What you will do:
What is the number of lines in the entries that contain the word "binding"? Reply with that number only.

__________

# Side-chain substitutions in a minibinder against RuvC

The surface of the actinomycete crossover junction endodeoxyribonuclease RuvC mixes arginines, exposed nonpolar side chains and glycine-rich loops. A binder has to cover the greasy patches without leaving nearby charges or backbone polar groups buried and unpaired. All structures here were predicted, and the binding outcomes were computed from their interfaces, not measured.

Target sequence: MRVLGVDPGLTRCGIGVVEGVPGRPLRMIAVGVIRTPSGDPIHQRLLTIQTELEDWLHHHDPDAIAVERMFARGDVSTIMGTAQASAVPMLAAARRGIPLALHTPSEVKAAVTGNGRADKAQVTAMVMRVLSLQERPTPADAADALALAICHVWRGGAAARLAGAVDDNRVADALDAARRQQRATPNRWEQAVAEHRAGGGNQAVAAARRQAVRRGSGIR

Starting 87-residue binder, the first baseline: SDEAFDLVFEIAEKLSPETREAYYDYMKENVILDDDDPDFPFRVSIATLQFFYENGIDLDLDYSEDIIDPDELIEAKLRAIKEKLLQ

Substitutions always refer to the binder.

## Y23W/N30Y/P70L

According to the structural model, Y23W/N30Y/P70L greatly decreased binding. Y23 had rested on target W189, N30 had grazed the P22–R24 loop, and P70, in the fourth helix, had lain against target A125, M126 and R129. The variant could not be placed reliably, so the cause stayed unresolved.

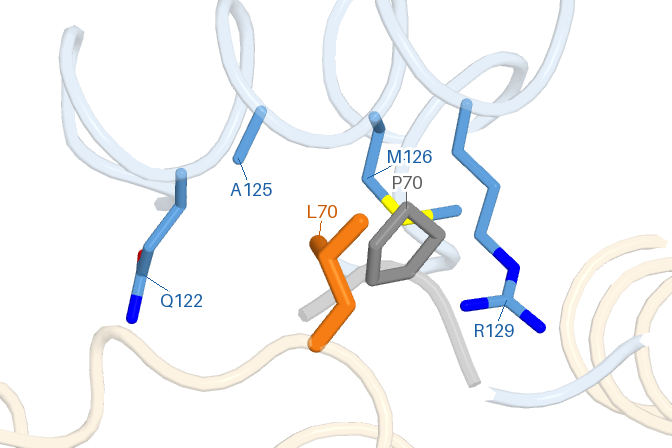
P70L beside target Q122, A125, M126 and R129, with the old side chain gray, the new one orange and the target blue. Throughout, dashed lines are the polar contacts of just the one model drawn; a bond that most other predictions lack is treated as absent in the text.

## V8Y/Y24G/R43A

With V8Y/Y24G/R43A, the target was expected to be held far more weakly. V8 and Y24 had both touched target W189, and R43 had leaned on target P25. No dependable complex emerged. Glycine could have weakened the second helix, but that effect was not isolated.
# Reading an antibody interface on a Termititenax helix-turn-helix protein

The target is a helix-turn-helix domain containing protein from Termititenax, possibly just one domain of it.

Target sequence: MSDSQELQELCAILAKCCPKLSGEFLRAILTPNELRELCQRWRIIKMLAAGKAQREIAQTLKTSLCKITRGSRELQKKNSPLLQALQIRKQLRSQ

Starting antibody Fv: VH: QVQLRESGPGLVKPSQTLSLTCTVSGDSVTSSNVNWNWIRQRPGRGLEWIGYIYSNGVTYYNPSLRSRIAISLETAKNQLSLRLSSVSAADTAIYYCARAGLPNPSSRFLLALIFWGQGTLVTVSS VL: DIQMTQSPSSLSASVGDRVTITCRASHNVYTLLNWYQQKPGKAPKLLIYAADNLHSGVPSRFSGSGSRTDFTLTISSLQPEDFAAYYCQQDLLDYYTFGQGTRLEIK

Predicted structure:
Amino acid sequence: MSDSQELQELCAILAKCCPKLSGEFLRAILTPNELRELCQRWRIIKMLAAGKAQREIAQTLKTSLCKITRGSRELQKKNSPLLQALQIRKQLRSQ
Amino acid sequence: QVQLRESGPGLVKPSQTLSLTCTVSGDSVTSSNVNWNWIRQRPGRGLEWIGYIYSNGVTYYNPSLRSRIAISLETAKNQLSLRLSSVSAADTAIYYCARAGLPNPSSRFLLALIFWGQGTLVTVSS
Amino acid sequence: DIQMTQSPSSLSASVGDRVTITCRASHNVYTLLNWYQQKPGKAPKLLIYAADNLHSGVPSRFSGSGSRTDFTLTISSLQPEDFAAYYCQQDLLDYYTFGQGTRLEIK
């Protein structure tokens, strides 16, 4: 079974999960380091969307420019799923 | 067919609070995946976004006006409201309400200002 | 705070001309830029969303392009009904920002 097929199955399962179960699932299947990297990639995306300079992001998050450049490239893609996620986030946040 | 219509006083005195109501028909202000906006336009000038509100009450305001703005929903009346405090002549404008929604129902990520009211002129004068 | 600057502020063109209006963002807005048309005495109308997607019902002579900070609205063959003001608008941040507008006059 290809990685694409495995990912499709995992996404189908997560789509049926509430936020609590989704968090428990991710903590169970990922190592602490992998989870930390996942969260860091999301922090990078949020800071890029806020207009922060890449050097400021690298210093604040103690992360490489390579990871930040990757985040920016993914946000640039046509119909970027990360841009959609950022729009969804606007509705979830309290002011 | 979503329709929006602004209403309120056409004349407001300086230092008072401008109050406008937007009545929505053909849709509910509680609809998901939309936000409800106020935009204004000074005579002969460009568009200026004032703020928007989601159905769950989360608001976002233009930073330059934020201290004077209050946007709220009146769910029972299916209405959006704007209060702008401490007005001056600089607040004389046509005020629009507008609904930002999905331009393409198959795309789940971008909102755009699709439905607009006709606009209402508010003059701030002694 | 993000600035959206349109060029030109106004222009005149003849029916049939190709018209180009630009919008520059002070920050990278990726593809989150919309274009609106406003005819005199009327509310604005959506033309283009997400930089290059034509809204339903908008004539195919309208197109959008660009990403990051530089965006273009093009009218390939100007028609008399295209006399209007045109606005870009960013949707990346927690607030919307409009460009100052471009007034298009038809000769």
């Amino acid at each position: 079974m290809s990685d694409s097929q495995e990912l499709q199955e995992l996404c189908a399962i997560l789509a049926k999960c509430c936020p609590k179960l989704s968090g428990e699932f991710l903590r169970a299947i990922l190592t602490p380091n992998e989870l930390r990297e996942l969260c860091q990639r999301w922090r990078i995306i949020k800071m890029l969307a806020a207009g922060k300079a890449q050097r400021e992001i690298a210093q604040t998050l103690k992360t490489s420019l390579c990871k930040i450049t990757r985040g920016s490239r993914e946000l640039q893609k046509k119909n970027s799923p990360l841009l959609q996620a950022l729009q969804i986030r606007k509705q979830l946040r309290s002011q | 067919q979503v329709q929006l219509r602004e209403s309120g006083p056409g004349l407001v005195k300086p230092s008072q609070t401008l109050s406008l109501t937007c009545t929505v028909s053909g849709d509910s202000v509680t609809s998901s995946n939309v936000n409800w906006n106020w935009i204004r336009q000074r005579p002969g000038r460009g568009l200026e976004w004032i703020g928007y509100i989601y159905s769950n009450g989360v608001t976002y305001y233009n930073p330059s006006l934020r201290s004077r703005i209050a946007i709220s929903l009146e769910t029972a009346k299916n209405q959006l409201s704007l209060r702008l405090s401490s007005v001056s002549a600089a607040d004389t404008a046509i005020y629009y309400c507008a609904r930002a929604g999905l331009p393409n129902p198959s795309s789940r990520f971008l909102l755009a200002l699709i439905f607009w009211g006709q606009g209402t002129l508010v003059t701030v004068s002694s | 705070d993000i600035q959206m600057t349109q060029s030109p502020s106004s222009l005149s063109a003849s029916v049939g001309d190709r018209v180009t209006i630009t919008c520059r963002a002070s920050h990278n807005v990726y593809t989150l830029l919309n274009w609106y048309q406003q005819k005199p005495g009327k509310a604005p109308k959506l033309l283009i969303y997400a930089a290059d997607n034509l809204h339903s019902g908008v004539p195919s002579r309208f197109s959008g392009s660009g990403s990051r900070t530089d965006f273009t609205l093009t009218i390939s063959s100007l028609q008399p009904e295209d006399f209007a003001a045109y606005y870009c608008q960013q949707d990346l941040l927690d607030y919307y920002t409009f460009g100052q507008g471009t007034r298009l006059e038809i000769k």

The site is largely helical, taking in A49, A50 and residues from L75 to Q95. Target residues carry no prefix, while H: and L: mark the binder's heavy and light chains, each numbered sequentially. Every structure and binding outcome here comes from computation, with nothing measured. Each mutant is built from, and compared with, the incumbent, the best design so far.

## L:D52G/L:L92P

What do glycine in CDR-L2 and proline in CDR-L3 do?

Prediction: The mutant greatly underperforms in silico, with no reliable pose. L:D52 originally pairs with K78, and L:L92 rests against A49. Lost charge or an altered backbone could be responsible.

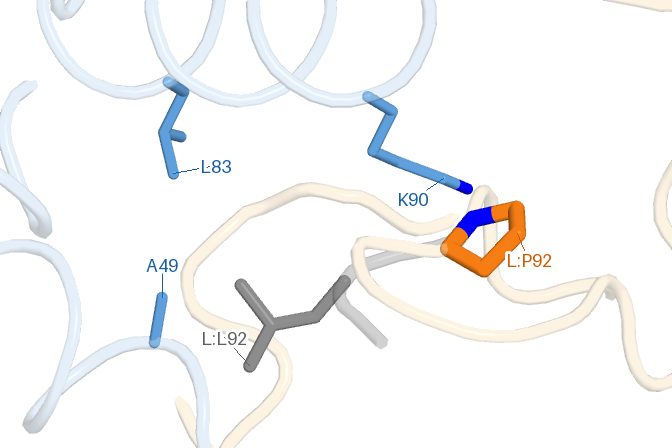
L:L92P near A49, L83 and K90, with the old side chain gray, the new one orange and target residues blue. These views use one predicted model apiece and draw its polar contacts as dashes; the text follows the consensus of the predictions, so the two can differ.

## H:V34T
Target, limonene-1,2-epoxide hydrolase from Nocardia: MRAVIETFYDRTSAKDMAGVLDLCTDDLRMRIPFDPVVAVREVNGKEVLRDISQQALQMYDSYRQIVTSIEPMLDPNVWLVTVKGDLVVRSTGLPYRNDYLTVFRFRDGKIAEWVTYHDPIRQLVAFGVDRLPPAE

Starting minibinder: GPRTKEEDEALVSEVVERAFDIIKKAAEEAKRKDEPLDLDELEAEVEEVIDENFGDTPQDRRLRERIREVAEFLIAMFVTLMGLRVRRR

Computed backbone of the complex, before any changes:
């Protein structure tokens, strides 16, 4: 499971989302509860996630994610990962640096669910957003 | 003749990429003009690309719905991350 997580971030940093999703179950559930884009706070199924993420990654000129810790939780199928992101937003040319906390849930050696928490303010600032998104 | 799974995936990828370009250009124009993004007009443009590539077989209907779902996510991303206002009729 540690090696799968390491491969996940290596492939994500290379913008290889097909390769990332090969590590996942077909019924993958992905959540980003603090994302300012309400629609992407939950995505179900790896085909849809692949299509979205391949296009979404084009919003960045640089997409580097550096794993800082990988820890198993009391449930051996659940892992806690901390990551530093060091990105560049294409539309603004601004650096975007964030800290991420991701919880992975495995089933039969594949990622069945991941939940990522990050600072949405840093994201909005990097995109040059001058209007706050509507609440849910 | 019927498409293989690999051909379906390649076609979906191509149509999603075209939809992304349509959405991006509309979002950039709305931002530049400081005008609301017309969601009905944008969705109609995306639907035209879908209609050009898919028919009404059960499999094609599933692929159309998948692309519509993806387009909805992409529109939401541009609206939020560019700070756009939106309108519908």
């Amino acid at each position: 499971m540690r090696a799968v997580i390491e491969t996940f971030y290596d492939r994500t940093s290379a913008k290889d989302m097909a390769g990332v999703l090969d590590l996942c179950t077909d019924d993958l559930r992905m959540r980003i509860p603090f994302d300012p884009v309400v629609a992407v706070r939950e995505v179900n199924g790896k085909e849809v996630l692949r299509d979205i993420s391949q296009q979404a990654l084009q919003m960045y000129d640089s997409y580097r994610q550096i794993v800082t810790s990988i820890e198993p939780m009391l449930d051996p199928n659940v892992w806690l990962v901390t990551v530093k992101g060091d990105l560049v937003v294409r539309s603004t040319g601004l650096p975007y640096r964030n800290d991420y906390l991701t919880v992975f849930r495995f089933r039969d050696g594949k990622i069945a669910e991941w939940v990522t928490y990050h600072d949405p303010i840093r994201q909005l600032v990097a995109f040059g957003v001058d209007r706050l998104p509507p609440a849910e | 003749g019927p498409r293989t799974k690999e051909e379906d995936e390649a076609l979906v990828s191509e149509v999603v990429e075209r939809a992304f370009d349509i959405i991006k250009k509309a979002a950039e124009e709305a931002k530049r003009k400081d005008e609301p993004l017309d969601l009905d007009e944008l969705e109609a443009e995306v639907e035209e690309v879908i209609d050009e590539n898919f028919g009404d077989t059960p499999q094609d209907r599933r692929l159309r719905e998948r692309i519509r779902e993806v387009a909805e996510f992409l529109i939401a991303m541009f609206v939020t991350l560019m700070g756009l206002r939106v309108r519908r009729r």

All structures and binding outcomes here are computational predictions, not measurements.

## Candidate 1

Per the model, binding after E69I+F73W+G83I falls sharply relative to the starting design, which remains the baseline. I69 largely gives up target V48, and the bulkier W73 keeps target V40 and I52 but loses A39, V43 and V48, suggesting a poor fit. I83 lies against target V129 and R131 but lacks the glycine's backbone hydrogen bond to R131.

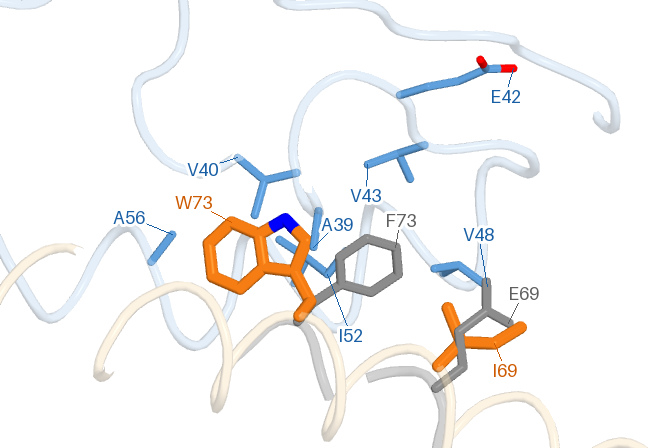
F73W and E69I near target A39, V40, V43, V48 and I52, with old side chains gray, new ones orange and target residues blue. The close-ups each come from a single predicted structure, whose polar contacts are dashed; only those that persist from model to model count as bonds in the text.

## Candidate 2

__________

Response to the exercise:
5